[Collection entries]
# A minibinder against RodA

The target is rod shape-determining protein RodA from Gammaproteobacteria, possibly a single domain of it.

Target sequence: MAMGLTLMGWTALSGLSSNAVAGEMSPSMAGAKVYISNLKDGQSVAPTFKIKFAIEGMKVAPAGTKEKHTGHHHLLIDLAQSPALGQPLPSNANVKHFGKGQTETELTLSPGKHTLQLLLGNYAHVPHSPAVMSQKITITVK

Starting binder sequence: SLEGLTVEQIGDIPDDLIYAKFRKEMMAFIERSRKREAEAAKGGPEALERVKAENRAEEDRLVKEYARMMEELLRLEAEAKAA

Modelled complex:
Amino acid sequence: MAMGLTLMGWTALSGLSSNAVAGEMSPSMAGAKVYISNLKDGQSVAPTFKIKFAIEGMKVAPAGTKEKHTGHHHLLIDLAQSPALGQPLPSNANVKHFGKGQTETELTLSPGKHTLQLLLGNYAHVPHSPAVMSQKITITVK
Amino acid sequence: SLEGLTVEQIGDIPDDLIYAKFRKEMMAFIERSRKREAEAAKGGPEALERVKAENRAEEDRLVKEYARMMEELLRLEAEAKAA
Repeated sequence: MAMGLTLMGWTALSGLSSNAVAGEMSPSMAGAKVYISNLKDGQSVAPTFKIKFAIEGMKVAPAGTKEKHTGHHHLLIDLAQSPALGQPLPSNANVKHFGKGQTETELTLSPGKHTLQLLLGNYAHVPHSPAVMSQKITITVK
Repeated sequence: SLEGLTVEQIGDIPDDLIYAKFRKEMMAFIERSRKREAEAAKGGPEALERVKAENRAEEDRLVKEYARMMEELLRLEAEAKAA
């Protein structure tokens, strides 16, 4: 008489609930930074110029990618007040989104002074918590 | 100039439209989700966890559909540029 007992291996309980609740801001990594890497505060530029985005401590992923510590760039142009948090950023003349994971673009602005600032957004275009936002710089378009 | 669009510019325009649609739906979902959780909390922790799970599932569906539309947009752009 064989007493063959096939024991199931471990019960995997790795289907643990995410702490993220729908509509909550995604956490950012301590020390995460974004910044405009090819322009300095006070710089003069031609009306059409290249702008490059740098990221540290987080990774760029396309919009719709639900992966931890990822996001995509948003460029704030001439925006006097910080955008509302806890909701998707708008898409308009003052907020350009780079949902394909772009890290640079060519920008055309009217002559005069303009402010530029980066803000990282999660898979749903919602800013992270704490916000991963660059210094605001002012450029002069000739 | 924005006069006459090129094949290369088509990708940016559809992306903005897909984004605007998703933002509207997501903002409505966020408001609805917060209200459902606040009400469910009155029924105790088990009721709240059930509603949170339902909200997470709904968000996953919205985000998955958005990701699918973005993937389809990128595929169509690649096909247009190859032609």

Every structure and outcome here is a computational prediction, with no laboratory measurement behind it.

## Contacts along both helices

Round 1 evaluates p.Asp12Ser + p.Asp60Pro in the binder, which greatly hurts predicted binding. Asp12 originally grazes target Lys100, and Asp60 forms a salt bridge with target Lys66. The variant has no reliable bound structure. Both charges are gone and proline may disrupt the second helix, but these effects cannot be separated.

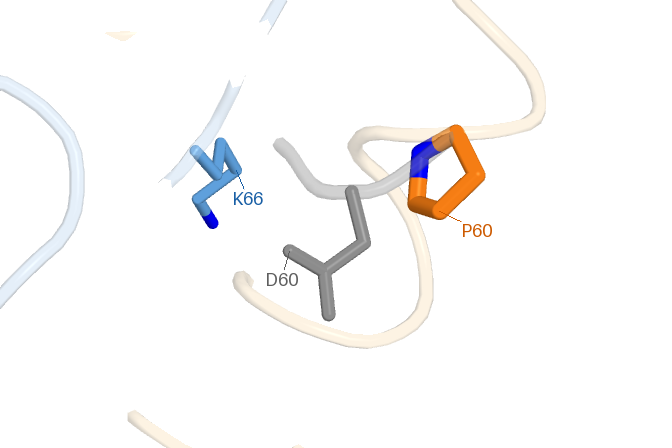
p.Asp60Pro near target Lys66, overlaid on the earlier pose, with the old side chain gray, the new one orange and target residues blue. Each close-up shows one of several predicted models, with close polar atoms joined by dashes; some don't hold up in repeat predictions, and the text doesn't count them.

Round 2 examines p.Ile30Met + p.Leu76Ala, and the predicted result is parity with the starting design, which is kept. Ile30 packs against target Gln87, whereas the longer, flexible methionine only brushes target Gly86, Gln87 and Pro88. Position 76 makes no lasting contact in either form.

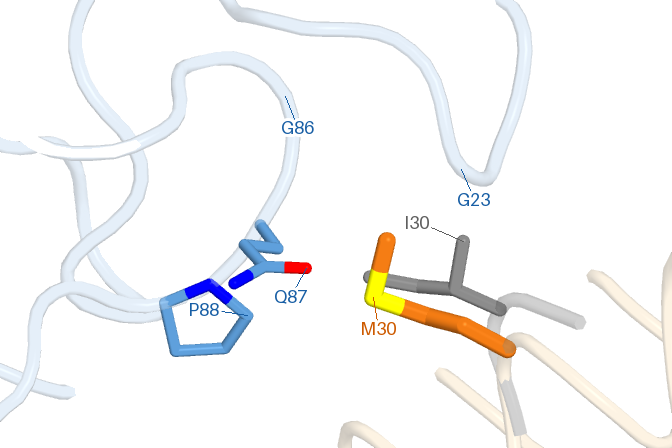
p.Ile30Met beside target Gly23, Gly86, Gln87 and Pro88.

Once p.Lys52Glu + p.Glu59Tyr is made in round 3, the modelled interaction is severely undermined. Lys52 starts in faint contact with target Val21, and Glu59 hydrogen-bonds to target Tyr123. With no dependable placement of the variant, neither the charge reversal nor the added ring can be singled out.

▶ **Task prompt**
Keeping the pictures out, output the records from above exactly and completely.

▶ **Task output**
# A minibinder against RodA

The target is rod shape-determining protein RodA from Gammaproteobacteria, possibly a single domain of it.

Target sequence: MAMGLTLMGWTALSGLSSNAVAGEMSPSMAGAKVYISNLKDGQSVAPTFKIKFAIEGMKVAPAGTKEKHTGHHHLLIDLAQSPALGQPLPSNANVKHFGKGQTETELTLSPGKHTLQLLLGNYAHVPHSPAVMSQKITITVK

Starting binder sequence: SLEGLTVEQIGDIPDDLIYAKFRKEMMAFIERSRKREAEAAKGGPEALERVKAENRAEEDRLVKEYARMMEELLRLEAEAKAA

Modelled complex:
Amino acid sequence: MAMGLTLMGWTALSGLSSNAVAGEMSPSMAGAKVYISNLKDGQSVAPTFKIKFAIEGMKVAPAGTKEKHTGHHHLLIDLAQSPALGQPLPSNANVKHFGKGQTETELTLSPGKHTLQLLLGNYAHVPHSPAVMSQKITITVK
Amino acid sequence: SLEGLTVEQIGDIPDDLIYAKFRKEMMAFIERSRKREAEAAKGGPEALERVKAENRAEEDRLVKEYARMMEELLRLEAEAKAA
Repeated sequence: MAMGLTLMGWTALSGLSSNAVAGEMSPSMAGAKVYISNLKDGQSVAPTFKIKFAIEGMKVAPAGTKEKHTGHHHLLIDLAQSPALGQPLPSNANVKHFGKGQTETELTLSPGKHTLQLLLGNYAHVPHSPAVMSQKITITVK
Repeated sequence: SLEGLTVEQIGDIPDDLIYAKFRKEMMAFIERSRKREAEAAKGGPEALERVKAENRAEEDRLVKEYARMMEELLRLEAEAKAA
């Protein structure tokens, strides 16, 4: 008489609930930074110029990618007040989104002074918590 | 100039439209989700966890559909540029 007992291996309980609740801001990594890497505060530029985005401590992923510590760039142009948090950023003349994971673009602005600032957004275009936002710089378009 | 669009510019325009649609739906979902959780909390922790799970599932569906539309947009752009 064989007493063959096939024991199931471990019960995997790795289907643990995410702490993220729908509509909550995604956490950012301590020390995460974004910044405009090819322009300095006070710089003069031609009306059409290249702008490059740098990221540290987080990774760029396309919009719709639900992966931890990822996001995509948003460029704030001439925006006097910080955008509302806890909701998707708008898409308009003052907020350009780079949902394909772009890290640079060519920008055309009217002559005069303009402010530029980066803000990282999660898979749903919602800013992270704490916000991963660059210094605001002012450029002069000739 | 924005006069006459090129094949290369088509990708940016559809992306903005897909984004605007998703933002509207997501903002409505966020408001609805917060209200459902606040009400469910009155029924105790088990009721709240059930509603949170339902909200997470709904968000996953919205985000998955958005990701699918973005993937389809990128595929169509690649096909247009190859032609």

Every structure and outcome here is a computational prediction, with no laboratory measurement behind it.

## Contacts along both helices

Round 1 evaluates p.Asp12Ser + p.Asp60Pro in the binder, which greatly hurts predicted binding. Asp12 originally grazes target Lys100, and Asp60 forms a salt bridge with target Lys66. The variant has no reliable bound structure. Both charges are gone and proline may disrupt the second helix, but these effects cannot be separated.

p.Asp60Pro near target Lys66, overlaid on the earlier pose, with the old side chain gray, the new one orange and target residues blue. Each close-up shows one of several predicted models, with close polar atoms joined by dashes; some don't hold up in repeat predictions, and the text doesn't count them.

Round 2 examines p.Ile30Met + p.Leu76Ala, and the predicted result is parity with the starting design, which is kept. Ile30 packs against target Gln87, whereas the longer, flexible methionine only brushes target Gly86, Gln87 and Pro88. Position 76 makes no lasting contact in either form.

p.Ile30Met beside target Gly23, Gly86, Gln87 and Pro88.

Once p.Lys52Glu + p.Glu59Tyr is made in round 3, the modelled interaction is severely undermined. Lys52 starts in faint contact with target Val21, and Glu59 hydrogen-bonds to target Tyr123. With no dependable placement of the variant, neither the charge reversal nor the added ring can be singled out.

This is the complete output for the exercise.